7 July 2021 | Geneva - The World Health Organization (WHO) has issued an update to its consolidated guidelines on the detection of TB and drug-resistant TB. The guidelines are accompanied by an operational handbook to facilitate rapid implementation and roll out of rapid molecular tests by national TB programmes, ministries of health and technical partners.

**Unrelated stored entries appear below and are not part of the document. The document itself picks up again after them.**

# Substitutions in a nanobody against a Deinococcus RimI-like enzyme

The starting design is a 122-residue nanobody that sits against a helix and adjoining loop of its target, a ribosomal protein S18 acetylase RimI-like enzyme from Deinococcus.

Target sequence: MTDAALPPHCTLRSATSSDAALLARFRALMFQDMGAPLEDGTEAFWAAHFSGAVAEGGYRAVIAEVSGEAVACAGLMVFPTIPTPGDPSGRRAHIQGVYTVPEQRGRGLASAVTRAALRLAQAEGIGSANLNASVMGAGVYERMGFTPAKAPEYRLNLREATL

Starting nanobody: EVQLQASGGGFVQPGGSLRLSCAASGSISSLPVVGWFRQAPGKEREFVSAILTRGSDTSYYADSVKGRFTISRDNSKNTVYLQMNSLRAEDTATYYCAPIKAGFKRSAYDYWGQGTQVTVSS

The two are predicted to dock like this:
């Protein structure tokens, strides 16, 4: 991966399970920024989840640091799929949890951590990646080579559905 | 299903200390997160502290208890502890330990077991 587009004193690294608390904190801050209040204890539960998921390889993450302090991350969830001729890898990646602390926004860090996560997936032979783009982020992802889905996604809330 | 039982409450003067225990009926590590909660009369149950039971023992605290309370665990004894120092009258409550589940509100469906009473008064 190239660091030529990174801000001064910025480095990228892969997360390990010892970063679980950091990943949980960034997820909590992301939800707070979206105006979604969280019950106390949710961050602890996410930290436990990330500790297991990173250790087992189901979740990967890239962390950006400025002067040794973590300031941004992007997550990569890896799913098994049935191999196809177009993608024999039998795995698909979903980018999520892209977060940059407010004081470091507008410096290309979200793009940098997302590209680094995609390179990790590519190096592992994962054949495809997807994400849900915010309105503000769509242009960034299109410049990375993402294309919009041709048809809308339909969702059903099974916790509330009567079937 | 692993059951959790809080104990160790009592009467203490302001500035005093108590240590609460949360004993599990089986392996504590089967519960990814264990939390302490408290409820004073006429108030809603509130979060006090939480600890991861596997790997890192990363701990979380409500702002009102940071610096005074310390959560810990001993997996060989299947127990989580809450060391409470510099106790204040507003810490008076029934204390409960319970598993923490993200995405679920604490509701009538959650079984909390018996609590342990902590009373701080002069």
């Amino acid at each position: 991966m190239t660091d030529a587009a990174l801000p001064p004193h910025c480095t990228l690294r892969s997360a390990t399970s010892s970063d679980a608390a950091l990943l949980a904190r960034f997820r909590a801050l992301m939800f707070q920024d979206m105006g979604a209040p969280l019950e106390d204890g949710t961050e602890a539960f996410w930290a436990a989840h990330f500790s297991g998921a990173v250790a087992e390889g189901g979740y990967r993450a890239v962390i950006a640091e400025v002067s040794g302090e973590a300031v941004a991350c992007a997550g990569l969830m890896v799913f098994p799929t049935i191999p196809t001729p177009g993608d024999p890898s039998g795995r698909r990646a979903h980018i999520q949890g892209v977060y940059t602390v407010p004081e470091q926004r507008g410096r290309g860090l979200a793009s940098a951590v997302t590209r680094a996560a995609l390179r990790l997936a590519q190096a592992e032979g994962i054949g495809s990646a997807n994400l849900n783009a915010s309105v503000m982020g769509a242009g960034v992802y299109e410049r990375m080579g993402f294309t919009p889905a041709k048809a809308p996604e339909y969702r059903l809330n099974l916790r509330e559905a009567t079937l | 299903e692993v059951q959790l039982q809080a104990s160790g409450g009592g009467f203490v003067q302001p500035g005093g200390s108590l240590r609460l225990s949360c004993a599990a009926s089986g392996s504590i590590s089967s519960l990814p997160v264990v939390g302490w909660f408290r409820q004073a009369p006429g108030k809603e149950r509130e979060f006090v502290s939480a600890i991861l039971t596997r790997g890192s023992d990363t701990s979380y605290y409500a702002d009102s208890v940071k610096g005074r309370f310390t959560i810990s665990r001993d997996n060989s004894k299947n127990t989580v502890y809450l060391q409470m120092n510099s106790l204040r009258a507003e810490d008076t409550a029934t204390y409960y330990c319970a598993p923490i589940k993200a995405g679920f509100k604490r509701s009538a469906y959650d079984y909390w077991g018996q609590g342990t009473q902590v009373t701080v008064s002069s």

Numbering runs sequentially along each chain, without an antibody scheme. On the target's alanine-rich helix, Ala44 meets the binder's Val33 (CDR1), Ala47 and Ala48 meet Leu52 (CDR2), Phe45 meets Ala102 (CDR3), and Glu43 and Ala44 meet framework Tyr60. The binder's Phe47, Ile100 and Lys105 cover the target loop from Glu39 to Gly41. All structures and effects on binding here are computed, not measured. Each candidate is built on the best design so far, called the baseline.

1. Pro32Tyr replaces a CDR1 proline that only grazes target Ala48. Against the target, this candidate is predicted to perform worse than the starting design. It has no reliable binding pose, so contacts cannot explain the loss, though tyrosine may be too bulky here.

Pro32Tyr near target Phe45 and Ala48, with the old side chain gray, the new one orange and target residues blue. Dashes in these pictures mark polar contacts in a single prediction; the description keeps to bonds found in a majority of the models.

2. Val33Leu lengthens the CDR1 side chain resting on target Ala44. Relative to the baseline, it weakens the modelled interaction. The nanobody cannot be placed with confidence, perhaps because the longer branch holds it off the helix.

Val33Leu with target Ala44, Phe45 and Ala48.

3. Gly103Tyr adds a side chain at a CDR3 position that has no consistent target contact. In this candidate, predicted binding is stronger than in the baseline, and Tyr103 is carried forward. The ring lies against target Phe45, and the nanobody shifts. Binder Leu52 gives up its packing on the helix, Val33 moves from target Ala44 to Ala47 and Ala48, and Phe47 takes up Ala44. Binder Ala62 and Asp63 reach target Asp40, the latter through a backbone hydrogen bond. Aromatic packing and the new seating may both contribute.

Three new classes of technologies are included in this update: (1) moderate complexity automated NAATs, recommended for the initial detection of TB and resistance to rifampicin and isoniazid, providing more options for early diagnosis of TB and rifampicin-resistant TB but also addressing an important gap in the rapid diagnosis of isoniazid-resistant and rifampicin-susceptible TB; (2) low complexity automated NAATs, recommended for the detection of resistance to isoniazid and second-line anti-TB agents, which will improve access to testing of fluoroquinolones resistant at peripheral level; and (3) high complexity reverse hybridization-based NAATs, recommended for the detection of pyrazinamide resistance, representing the first molecular tests for resistance determination to this drug.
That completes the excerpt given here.